文中三年(1374 応安七年)頃、能楽大成者として知られる世阿弥(ぜあみ)がまだ藤若丸と称していた十二歳の時、父の観世清次と共に、大和の猿楽結崎座を率いて新熊野社で勧進興行を行いましたが、これは世に「今熊野勧進猿楽」と呼ばれ、見物していた将軍義満が、その芸に感激して二人を同朋衆に加え、父子をそれぞれ観阿弥、世阿弥と名乗らせたといわれます。
そして、世阿弥はこの義満の援助の下、父の志を継いで、能楽の芸術性を高めるため研究努力して、今日の能楽に大成させることになります。
この関係から、新熊野神社の境内こそ、世阿弥と将軍義満との機縁の地、能楽大成のきっかけとなった場所だったとして、神社の境内には、「能楽大成、機縁の地」を記念する石碑や掲示板が設けられています。しかし、その後の新熊野社は、応仁の乱以降の戦火に度々見舞われて荒廃し、廃絶同様の状態となってしまいました。

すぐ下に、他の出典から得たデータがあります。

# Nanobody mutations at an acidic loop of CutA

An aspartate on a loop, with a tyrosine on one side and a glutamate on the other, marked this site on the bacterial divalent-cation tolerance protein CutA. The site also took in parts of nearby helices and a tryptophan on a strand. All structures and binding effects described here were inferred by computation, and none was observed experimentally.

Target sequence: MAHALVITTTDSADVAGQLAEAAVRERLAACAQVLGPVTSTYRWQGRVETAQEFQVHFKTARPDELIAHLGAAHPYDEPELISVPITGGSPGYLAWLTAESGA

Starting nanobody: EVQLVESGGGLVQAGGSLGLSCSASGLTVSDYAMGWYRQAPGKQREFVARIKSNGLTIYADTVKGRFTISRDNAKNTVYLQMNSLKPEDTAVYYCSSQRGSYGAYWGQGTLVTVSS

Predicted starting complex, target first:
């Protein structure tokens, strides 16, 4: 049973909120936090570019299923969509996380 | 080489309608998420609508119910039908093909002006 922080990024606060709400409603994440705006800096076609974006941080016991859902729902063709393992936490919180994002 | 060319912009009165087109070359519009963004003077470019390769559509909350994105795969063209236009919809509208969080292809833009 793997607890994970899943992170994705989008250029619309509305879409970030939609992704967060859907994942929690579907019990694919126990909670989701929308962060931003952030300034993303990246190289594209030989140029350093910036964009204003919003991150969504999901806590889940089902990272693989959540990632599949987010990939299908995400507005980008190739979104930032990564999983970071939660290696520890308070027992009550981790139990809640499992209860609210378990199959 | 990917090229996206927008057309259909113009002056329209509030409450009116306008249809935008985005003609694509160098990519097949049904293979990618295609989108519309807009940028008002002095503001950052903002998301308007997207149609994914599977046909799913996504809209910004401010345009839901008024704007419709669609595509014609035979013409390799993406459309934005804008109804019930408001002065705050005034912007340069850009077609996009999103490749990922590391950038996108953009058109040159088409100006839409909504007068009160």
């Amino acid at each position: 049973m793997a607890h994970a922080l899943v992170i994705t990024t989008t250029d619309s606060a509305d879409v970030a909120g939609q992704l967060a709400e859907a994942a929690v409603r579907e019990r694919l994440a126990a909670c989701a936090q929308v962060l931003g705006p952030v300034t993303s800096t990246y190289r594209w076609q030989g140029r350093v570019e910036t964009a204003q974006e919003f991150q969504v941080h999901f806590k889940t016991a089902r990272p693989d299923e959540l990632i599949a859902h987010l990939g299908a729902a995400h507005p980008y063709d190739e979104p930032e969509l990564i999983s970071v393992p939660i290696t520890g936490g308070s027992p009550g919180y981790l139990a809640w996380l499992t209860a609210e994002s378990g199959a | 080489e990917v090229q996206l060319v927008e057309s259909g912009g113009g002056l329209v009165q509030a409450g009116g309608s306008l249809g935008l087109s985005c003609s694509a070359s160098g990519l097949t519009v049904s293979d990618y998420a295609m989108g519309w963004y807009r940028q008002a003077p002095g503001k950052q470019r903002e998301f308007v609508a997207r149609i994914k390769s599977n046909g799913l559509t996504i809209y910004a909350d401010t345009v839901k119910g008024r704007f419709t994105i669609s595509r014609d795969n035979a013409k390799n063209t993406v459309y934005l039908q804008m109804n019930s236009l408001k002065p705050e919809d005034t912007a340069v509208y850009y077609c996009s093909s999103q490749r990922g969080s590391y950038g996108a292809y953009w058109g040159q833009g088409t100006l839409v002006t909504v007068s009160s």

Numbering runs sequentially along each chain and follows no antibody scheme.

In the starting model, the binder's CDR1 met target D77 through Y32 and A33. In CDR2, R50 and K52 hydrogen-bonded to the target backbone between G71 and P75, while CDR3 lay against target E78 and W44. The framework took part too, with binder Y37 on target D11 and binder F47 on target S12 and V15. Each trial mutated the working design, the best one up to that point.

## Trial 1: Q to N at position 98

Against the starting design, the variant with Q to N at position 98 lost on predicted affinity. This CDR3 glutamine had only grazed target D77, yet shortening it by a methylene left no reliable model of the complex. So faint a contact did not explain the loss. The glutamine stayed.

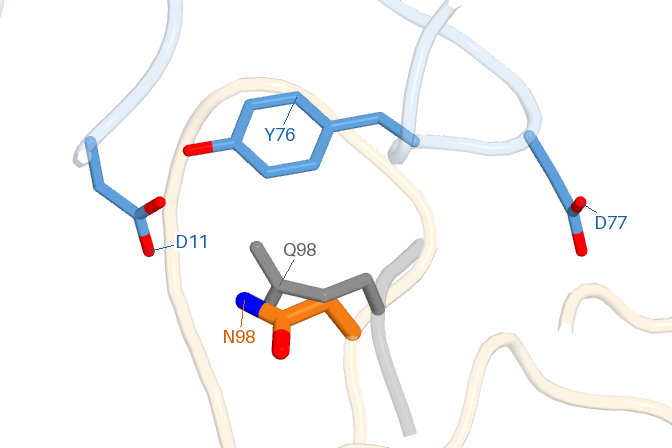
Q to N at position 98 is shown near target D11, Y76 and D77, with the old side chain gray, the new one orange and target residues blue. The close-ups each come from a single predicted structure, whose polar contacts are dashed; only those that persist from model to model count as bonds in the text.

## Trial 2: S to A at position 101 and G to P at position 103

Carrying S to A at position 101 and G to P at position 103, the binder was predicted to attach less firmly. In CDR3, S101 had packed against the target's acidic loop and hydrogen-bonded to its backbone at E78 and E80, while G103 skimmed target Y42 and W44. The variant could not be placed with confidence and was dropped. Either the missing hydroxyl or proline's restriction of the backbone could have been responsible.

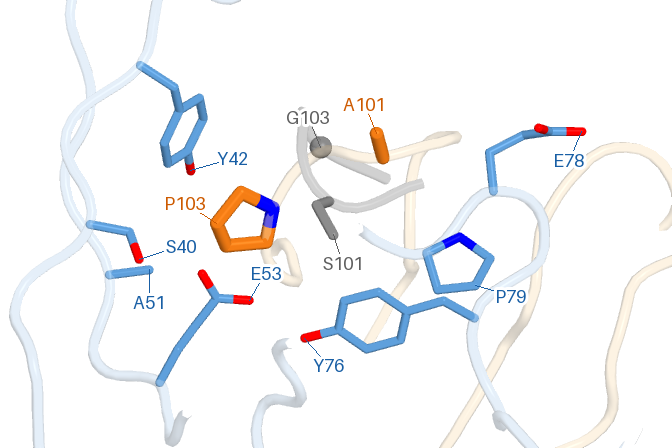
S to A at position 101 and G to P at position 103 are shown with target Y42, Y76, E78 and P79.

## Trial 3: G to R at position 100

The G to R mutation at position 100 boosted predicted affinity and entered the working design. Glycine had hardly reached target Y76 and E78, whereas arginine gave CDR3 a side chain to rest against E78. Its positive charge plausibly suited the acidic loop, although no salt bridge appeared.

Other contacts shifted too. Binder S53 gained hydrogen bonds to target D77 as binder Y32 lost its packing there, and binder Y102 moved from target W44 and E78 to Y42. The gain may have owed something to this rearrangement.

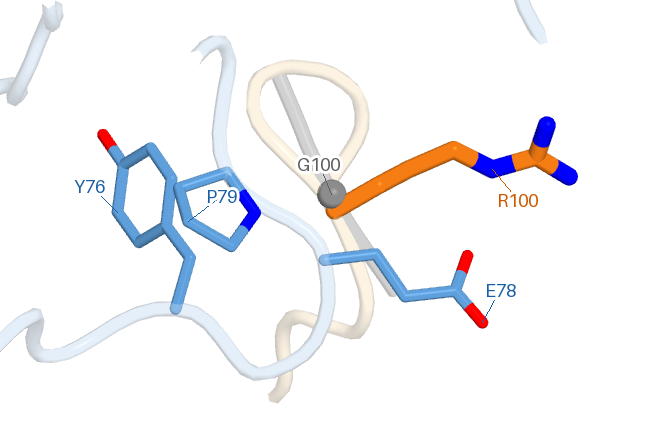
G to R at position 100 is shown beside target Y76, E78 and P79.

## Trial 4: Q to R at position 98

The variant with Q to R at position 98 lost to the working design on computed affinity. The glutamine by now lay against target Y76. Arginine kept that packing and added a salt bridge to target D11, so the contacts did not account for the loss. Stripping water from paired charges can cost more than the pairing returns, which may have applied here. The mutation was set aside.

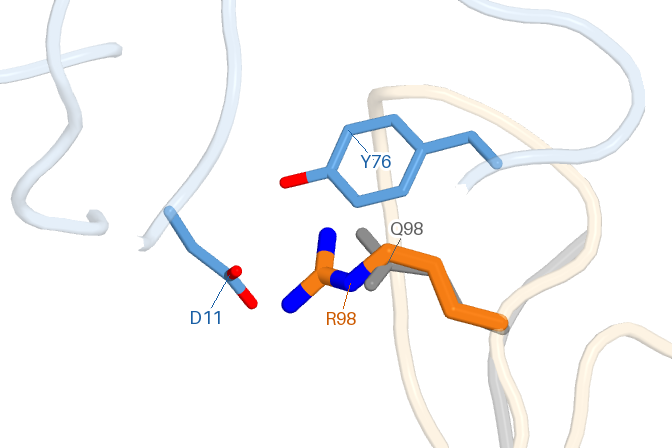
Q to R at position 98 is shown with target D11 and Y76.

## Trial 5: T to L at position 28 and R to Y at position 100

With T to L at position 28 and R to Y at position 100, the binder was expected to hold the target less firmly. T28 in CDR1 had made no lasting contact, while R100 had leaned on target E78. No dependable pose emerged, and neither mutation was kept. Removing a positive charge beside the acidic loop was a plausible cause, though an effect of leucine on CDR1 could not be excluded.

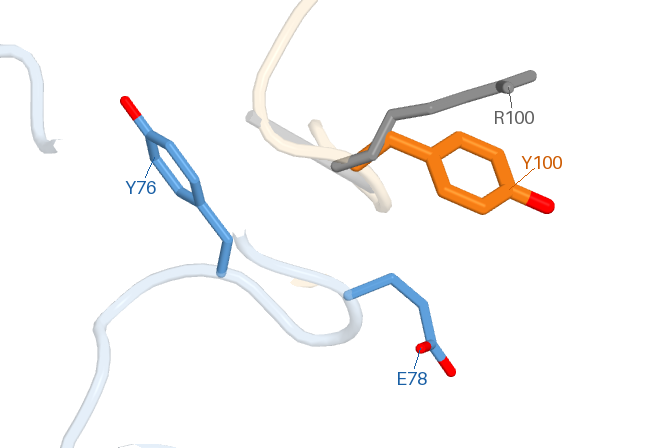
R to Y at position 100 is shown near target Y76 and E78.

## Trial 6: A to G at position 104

ようやく、江戸時代の初期、後水尾天皇の中宮・東福門院が社殿を再興し、霊元天皇の寛文十三年(1663)に聖護院宮道寛親王(後水尾上皇皇子)が現在の本殿を造営しました。
本殿は、桁行三間、梁行一間、屋根は入母屋造・妻入で、正面に向拝一間を付け、内部は、奥行三間の内、手前正面一間の外陣とその奥二間の内陣に分かれています。構造形式や平面構成共に、熊野本宮証誠殿(しょうじょうでん)と同じで、全国的にも京都においても他に類例が少なく、更に熊野本宮証誠殿よりも古いことからも熊野造の古制をよく伝える貴重な遺構として京都市指定の重要文化財に指定されています。また、本殿の周囲には、前述したように、小さな上社(うえのやしろ 結びの社・速玉の社)、中社(なかのやしろ 中四社)、若宮社、下四社があります。
尚、境内北側の森は、立ち入り禁止の神域となっているため、境内自体は東大路通沿いから感じられるより、意外と狭いといった印象です。